▶

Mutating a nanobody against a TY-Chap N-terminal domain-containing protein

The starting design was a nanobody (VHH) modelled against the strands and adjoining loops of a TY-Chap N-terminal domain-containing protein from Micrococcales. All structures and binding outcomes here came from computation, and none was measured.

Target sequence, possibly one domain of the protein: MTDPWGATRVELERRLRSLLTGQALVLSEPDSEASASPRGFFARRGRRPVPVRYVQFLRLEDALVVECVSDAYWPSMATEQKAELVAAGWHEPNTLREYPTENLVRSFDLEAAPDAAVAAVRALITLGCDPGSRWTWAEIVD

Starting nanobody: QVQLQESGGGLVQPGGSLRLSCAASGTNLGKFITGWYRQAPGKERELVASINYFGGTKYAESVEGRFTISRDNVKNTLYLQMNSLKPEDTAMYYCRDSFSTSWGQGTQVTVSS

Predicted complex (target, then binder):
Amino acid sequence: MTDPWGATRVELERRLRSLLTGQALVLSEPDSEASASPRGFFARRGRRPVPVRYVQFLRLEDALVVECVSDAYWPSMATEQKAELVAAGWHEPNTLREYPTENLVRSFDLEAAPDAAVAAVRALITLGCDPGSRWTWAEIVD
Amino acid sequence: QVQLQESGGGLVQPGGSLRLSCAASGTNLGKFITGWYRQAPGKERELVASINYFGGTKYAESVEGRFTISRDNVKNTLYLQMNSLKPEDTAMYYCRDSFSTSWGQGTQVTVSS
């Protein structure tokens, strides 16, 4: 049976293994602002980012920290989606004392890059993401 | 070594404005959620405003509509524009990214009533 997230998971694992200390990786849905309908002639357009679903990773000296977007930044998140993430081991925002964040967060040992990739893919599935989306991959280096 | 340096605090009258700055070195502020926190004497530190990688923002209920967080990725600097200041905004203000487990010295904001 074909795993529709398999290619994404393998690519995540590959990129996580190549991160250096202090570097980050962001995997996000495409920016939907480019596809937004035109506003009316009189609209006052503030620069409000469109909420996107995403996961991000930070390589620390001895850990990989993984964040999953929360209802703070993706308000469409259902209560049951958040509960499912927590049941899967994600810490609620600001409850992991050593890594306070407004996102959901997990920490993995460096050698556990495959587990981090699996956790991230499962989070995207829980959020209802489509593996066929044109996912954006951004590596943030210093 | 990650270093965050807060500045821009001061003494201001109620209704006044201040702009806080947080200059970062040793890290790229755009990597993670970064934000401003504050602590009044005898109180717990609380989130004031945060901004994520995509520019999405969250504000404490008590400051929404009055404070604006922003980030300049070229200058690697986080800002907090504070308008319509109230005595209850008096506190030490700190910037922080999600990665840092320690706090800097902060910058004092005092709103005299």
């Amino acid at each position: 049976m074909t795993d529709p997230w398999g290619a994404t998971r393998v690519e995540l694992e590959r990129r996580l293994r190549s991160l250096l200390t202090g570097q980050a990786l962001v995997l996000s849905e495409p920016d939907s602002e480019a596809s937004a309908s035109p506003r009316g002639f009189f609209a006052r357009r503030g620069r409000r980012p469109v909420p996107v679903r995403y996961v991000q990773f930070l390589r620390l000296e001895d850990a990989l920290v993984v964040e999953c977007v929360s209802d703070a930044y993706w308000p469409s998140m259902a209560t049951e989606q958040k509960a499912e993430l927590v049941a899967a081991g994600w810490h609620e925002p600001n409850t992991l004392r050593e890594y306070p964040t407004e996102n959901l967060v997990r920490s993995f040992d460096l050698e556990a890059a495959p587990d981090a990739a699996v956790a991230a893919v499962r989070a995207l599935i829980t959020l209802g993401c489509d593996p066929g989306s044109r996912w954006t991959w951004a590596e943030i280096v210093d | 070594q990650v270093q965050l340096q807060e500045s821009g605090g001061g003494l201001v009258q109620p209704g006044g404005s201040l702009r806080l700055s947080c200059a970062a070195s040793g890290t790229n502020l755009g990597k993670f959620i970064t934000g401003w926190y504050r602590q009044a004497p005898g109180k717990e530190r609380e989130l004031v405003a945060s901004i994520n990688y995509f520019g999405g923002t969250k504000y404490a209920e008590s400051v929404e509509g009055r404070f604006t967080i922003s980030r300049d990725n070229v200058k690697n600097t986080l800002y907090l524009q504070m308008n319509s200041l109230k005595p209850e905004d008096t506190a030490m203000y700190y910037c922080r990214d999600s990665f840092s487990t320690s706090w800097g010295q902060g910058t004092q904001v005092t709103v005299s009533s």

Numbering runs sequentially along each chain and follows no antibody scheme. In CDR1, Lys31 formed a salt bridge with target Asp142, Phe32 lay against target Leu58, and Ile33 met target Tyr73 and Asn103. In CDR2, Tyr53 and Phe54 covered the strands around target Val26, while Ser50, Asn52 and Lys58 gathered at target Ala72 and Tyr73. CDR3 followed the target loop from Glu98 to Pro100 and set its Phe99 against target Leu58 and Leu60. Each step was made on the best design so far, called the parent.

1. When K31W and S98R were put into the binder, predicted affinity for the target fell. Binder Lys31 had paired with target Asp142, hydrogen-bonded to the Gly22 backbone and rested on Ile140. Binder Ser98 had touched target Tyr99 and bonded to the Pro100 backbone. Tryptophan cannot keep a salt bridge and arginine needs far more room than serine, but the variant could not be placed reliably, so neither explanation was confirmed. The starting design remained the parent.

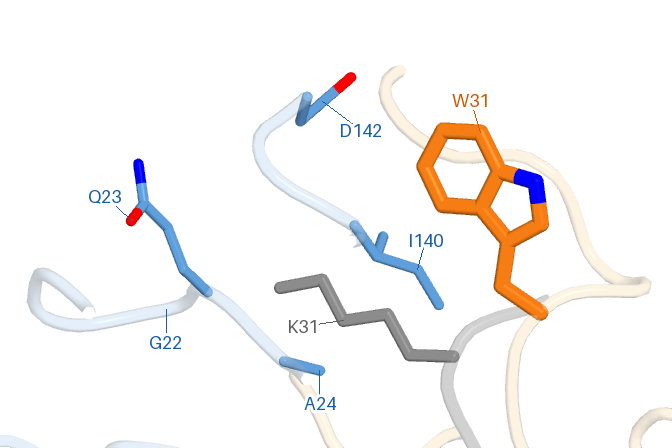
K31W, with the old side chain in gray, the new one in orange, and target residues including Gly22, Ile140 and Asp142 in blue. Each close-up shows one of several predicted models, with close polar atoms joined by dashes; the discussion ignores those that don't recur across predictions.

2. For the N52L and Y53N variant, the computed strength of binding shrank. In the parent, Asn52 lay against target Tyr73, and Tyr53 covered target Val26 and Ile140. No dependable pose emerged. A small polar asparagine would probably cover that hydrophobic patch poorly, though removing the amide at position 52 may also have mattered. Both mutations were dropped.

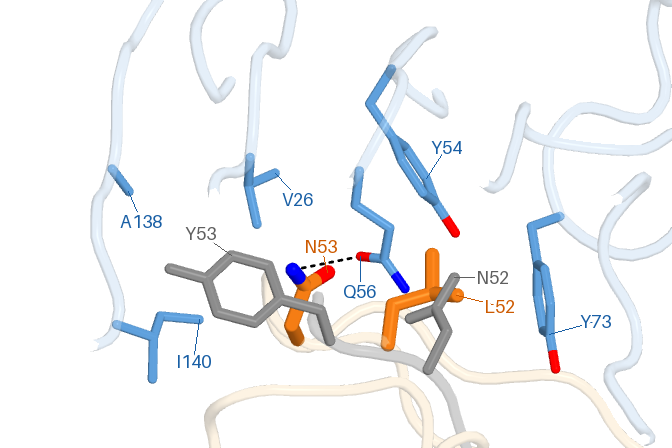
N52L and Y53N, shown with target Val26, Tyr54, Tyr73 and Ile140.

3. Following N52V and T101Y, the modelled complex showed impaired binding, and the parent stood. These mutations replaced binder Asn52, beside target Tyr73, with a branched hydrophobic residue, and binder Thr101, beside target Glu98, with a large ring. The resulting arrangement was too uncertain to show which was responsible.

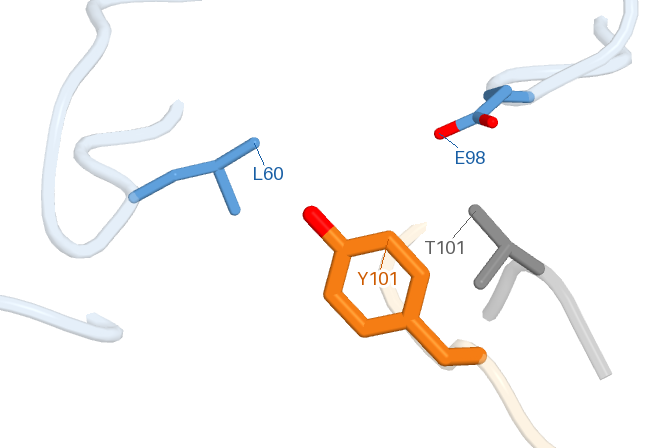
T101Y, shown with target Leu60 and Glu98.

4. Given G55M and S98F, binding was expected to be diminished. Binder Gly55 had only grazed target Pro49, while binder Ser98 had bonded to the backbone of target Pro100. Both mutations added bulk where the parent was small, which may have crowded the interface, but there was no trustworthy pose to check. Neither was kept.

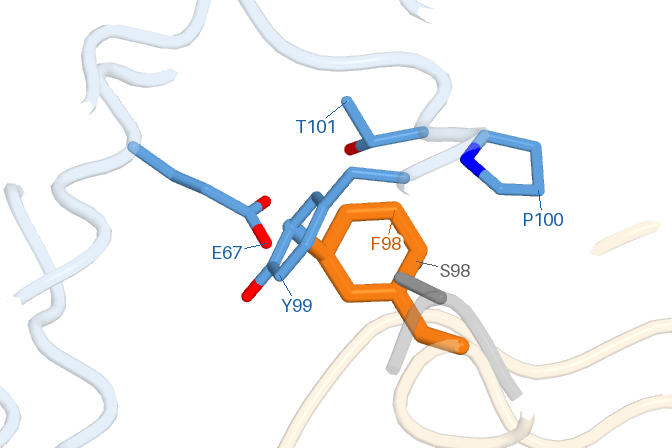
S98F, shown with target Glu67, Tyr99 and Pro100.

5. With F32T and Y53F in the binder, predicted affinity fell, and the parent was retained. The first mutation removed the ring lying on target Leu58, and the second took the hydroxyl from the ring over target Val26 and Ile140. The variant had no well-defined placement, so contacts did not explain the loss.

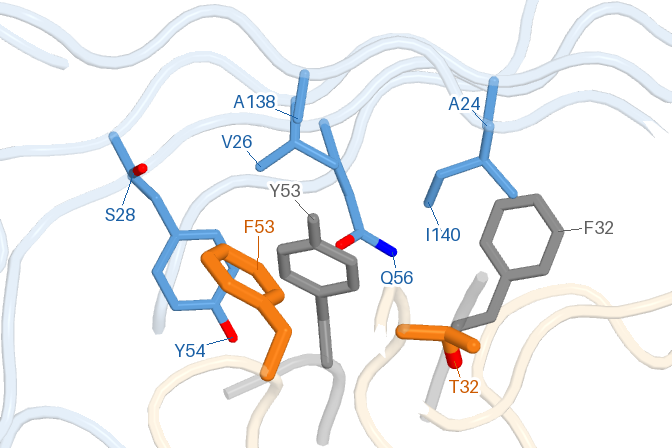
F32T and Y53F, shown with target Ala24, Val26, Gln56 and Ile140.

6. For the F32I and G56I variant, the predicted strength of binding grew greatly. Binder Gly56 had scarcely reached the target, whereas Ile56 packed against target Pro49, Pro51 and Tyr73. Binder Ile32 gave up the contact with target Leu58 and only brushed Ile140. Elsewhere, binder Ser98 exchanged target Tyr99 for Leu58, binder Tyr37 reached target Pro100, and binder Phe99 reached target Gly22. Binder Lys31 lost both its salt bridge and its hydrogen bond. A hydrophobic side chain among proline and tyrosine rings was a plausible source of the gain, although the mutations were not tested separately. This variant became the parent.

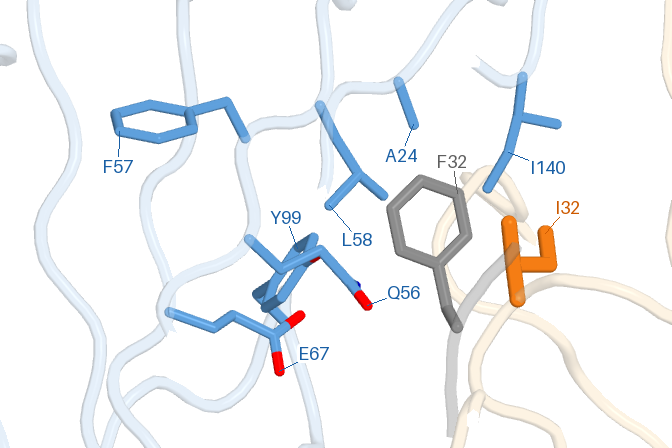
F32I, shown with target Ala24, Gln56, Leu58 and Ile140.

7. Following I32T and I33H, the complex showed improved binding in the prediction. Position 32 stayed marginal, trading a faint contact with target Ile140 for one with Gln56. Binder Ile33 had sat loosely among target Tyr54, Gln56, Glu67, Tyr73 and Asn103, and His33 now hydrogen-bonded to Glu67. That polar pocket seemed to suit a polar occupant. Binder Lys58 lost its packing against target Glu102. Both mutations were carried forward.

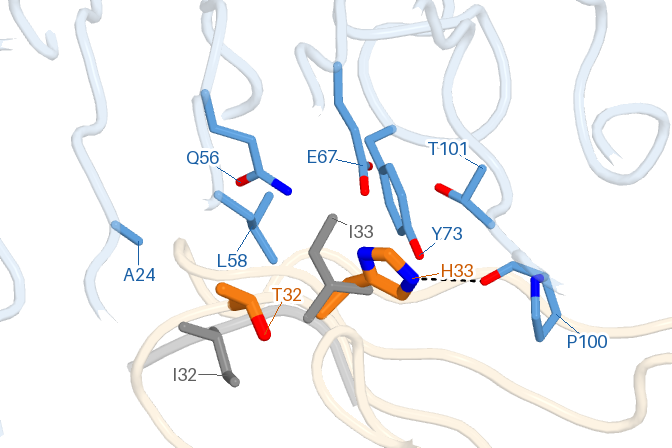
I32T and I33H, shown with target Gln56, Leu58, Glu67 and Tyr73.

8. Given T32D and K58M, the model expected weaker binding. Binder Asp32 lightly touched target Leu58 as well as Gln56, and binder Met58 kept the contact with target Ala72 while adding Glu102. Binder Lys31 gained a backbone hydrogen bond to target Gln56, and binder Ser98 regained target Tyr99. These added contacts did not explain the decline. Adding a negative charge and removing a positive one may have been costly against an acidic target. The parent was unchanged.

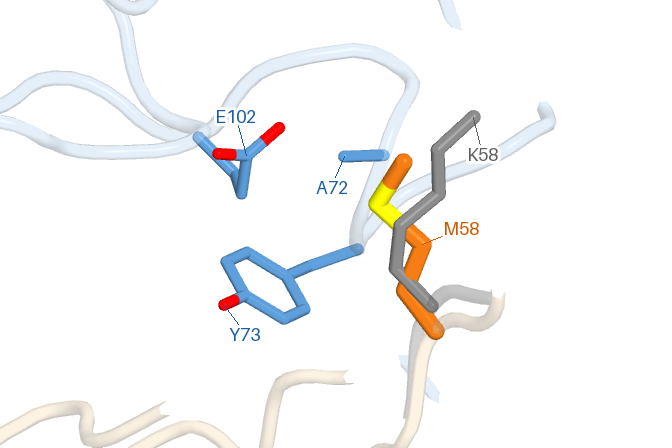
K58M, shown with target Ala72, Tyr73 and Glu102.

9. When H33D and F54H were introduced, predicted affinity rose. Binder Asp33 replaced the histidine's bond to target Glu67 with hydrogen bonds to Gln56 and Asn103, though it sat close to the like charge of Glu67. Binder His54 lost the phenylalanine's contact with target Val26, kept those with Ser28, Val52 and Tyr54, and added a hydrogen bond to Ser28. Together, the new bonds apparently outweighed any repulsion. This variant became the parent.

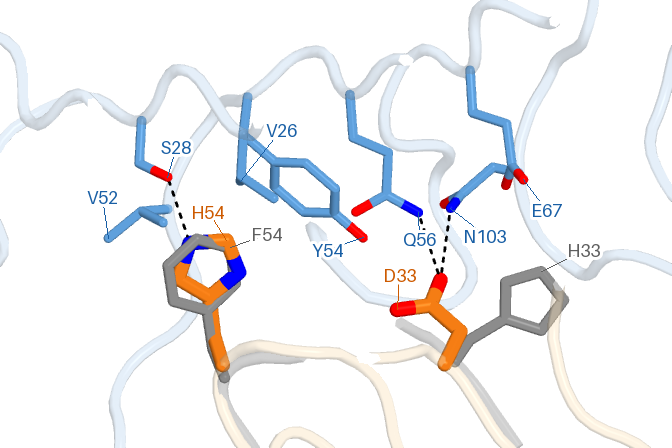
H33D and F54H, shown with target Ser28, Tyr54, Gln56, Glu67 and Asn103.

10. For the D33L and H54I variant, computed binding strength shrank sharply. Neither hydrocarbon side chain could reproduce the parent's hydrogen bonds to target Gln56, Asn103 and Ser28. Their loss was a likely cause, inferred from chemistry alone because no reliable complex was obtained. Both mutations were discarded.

◀

*Work item:*
Look above for the line containing "N52L and Y53N, shown", then write out every line from there down to the line containing "S98F, shown with", that line included, with no pictures.

*Expected output:*
N52L and Y53N, shown with target Val26, Tyr54, Tyr73 and Ile140.

3. Following N52V and T101Y, the modelled complex showed impaired binding, and the parent stood. These mutations replaced binder Asn52, beside target Tyr73, with a branched hydrophobic residue, and binder Thr101, beside target Glu98, with a large ring. The resulting arrangement was too uncertain to show which was responsible.

T101Y, shown with target Leu60 and Glu98.

4. Given G55M and S98F, binding was expected to be diminished. Binder Gly55 had only grazed target Pro49, while binder Ser98 had bonded to the backbone of target Pro100. Both mutations added bulk where the parent was small, which may have crowded the interface, but there was no trustworthy pose to check. Neither was kept.

S98F, shown with target Glu67, Tyr99 and Pro100.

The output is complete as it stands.